Tatyana Zolotnitskaya

Personal information
- Born: 1 January 1955 (age 71) Novosibirsk, Russian SFSR, Soviet Union
- Height: 1.72 m (5 ft 8 in)
- Weight: 65 kg (143 lb)

Sport
- Sport: Swimming
- Club: Dynamo Novosibirsk

Medal record
Women's swimming
Representing the Soviet Union
European Championships
| Silver medal – second place | 1970 Barcelona | 4×100 m medley |

= Tatyana Zolotnitskaya =

Russian freestyle swimmer (born 1955)

Tatyana Vladimirovna Zolotnitskaya (Татьяна Владимировна Золотницкая; born 1 January 1955) is a Russian freestyle swimmer.

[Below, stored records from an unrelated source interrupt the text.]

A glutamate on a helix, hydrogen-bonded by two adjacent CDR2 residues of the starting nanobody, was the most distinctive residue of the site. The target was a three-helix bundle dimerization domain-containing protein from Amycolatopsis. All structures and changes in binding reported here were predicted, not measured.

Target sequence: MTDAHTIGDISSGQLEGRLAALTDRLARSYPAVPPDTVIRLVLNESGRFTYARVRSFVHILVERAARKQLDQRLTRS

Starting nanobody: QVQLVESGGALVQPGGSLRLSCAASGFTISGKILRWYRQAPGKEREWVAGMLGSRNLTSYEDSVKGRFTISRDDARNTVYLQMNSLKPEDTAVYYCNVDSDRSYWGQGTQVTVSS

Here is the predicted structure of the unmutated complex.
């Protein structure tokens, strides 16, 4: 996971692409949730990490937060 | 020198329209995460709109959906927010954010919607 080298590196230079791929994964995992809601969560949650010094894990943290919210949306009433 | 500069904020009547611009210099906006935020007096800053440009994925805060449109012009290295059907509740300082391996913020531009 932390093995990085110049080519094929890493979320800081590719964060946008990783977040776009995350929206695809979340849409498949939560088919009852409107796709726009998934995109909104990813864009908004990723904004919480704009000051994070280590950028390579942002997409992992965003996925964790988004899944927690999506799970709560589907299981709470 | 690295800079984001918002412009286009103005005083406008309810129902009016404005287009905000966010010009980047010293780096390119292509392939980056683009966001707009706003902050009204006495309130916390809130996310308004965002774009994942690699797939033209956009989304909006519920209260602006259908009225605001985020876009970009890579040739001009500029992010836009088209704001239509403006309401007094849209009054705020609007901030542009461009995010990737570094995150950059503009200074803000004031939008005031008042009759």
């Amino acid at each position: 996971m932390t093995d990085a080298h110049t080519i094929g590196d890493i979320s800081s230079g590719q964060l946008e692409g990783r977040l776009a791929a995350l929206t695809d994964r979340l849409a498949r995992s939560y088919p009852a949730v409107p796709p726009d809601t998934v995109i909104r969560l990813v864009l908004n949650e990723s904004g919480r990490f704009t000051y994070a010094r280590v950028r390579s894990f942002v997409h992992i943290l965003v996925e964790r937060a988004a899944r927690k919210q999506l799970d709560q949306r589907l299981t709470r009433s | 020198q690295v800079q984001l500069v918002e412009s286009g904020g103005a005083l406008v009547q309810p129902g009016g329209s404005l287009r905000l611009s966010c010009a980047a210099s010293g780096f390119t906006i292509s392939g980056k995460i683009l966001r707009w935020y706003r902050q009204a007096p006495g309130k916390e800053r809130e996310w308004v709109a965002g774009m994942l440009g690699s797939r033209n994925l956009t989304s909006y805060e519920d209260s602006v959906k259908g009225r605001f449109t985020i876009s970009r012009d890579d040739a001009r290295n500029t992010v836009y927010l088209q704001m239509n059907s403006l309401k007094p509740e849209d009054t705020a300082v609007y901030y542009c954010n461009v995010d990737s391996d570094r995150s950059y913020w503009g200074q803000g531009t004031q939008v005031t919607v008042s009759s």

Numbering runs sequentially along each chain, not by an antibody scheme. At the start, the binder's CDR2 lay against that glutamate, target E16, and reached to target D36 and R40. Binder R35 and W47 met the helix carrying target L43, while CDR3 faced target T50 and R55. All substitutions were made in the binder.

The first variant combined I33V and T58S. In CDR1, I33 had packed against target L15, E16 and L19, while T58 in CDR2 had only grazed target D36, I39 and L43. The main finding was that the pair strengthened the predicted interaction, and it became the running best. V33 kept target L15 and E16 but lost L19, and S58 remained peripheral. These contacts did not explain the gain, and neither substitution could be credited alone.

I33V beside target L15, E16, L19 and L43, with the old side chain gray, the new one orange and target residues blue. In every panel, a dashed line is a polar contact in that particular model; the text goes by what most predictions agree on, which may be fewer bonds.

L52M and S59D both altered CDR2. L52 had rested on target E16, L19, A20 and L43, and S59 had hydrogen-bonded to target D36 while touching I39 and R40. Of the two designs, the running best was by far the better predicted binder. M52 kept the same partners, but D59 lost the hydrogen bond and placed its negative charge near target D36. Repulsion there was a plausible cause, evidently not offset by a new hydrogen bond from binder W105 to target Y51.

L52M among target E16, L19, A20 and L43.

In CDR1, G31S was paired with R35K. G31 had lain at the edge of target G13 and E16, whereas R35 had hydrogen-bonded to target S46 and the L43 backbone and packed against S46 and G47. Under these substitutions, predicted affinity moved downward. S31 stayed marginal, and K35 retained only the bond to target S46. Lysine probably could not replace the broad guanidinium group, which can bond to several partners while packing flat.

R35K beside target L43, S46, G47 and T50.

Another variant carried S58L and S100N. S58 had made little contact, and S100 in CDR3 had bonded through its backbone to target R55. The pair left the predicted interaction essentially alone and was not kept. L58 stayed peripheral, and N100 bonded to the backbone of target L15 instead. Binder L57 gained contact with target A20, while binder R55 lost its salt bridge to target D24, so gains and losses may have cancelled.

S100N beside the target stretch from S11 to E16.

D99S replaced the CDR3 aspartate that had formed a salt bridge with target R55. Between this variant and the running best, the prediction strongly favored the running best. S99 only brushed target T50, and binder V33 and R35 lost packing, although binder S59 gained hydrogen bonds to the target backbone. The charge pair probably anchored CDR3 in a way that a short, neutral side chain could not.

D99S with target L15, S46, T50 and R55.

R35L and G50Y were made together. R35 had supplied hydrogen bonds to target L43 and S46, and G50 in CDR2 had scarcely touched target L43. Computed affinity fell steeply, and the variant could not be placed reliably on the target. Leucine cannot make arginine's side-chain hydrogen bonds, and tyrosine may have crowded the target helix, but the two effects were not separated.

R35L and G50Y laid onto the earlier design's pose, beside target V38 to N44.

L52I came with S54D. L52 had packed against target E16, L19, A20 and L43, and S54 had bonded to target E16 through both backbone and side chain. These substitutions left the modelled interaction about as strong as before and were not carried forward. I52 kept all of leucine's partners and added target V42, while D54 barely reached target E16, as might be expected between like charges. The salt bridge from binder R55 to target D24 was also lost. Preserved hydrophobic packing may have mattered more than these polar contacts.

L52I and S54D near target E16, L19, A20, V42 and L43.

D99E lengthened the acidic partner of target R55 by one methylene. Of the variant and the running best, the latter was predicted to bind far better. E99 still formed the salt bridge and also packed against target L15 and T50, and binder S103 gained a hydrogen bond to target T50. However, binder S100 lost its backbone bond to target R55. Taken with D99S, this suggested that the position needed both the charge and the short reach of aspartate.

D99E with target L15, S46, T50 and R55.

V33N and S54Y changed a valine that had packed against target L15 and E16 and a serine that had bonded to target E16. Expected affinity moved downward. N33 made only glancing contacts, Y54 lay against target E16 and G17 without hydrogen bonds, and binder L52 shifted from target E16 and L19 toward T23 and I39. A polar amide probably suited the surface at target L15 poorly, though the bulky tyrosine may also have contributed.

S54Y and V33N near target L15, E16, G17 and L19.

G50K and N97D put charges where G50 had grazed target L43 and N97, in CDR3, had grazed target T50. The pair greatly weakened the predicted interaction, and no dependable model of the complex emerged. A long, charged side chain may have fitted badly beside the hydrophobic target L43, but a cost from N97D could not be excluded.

She competed at the 1972 Summer Olympics in four events: 100 m, 200 m and 4 × 100 m freestyle and 4 × 100 m medley and finished fourth in the 4 × 100 m medley relay. She won a silver medal in the same event at the 1970 European Aquatics Championships. Between 1969 and 1974 she collected seven national titles and set 14 national records in the 100 m, 200m, 400 m and 4 × 100 m freestyle events.

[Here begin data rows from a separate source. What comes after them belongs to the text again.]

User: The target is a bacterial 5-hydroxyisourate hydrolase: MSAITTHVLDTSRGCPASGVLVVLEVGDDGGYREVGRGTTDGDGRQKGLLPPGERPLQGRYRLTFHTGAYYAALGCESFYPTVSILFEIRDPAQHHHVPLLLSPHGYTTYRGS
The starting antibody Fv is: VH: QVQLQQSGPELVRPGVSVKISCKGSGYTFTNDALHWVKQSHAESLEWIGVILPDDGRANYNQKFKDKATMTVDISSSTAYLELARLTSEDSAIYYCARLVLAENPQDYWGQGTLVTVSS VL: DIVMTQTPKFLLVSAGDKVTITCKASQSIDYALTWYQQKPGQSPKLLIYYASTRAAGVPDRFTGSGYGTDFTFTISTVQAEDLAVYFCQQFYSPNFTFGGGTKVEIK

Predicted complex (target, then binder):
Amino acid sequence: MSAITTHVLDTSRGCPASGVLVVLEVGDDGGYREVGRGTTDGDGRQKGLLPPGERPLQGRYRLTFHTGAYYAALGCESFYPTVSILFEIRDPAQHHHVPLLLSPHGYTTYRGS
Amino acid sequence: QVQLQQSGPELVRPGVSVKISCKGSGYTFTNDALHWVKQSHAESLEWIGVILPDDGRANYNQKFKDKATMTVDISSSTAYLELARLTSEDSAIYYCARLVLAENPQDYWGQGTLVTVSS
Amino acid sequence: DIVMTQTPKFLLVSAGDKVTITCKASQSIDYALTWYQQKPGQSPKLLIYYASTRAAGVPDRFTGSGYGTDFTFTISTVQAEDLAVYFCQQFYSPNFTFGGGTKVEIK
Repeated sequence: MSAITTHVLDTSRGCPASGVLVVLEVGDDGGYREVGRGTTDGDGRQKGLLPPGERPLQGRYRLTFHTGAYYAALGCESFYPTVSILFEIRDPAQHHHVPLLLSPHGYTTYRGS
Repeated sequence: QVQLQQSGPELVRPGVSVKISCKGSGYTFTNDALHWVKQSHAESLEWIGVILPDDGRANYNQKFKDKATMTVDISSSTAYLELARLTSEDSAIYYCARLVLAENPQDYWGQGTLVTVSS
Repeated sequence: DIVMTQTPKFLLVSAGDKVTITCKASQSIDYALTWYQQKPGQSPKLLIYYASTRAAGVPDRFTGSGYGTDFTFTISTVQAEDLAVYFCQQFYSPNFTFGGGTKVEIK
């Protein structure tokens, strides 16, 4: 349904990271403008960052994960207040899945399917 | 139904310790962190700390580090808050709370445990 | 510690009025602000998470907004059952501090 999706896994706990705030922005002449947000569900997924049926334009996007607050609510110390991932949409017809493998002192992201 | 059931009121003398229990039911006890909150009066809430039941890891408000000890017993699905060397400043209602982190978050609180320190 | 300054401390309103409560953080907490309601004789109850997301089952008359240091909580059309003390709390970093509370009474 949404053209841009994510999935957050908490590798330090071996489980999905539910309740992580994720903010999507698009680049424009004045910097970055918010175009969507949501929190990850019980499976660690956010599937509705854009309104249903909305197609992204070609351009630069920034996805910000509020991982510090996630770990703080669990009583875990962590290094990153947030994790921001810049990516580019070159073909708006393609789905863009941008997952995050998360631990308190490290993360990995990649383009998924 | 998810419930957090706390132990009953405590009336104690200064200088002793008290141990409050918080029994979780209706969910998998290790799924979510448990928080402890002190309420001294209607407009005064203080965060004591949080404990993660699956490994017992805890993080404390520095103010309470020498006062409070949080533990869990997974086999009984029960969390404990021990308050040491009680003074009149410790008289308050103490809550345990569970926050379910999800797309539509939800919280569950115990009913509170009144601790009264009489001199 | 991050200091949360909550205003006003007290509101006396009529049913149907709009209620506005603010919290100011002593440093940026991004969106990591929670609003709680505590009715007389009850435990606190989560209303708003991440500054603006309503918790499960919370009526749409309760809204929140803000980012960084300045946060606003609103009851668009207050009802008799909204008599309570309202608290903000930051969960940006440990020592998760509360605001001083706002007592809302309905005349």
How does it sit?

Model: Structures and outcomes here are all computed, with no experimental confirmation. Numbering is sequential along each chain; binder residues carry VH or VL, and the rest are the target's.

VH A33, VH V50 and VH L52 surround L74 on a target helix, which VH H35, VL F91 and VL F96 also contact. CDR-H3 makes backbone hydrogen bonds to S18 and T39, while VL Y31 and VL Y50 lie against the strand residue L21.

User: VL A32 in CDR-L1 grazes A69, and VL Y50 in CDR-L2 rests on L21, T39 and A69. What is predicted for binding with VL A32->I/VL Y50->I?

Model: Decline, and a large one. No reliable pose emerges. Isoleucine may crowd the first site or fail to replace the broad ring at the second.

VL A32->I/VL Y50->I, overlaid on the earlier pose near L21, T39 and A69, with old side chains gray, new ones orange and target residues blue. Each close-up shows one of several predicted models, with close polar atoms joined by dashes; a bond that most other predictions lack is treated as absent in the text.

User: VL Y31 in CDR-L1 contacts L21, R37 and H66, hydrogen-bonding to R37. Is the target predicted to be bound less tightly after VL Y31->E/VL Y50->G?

Zolotnitskaya was born in Novosibirsk in 1955 and in 1964 started swimming in a club. In 1969, she dislocated her neck as a result of a prank at a training. Being a young and healthy girl she had not realized the seriousness of the injury and had not had it operated. However, it later resulted in sudden neck pains that followed her through entire career. In 1975, after winning another national title she retired from competitive swimming. While studying at a university to become a coach, she once suddenly got pain in the joints that paralyzed her. She was successfully operated, but nevertheless became partly disabled for life, and could resume normal activities only after four years. In 1996, she began teaching swimming to physically handicapped children. The next year she started competing herself among disabled athletes.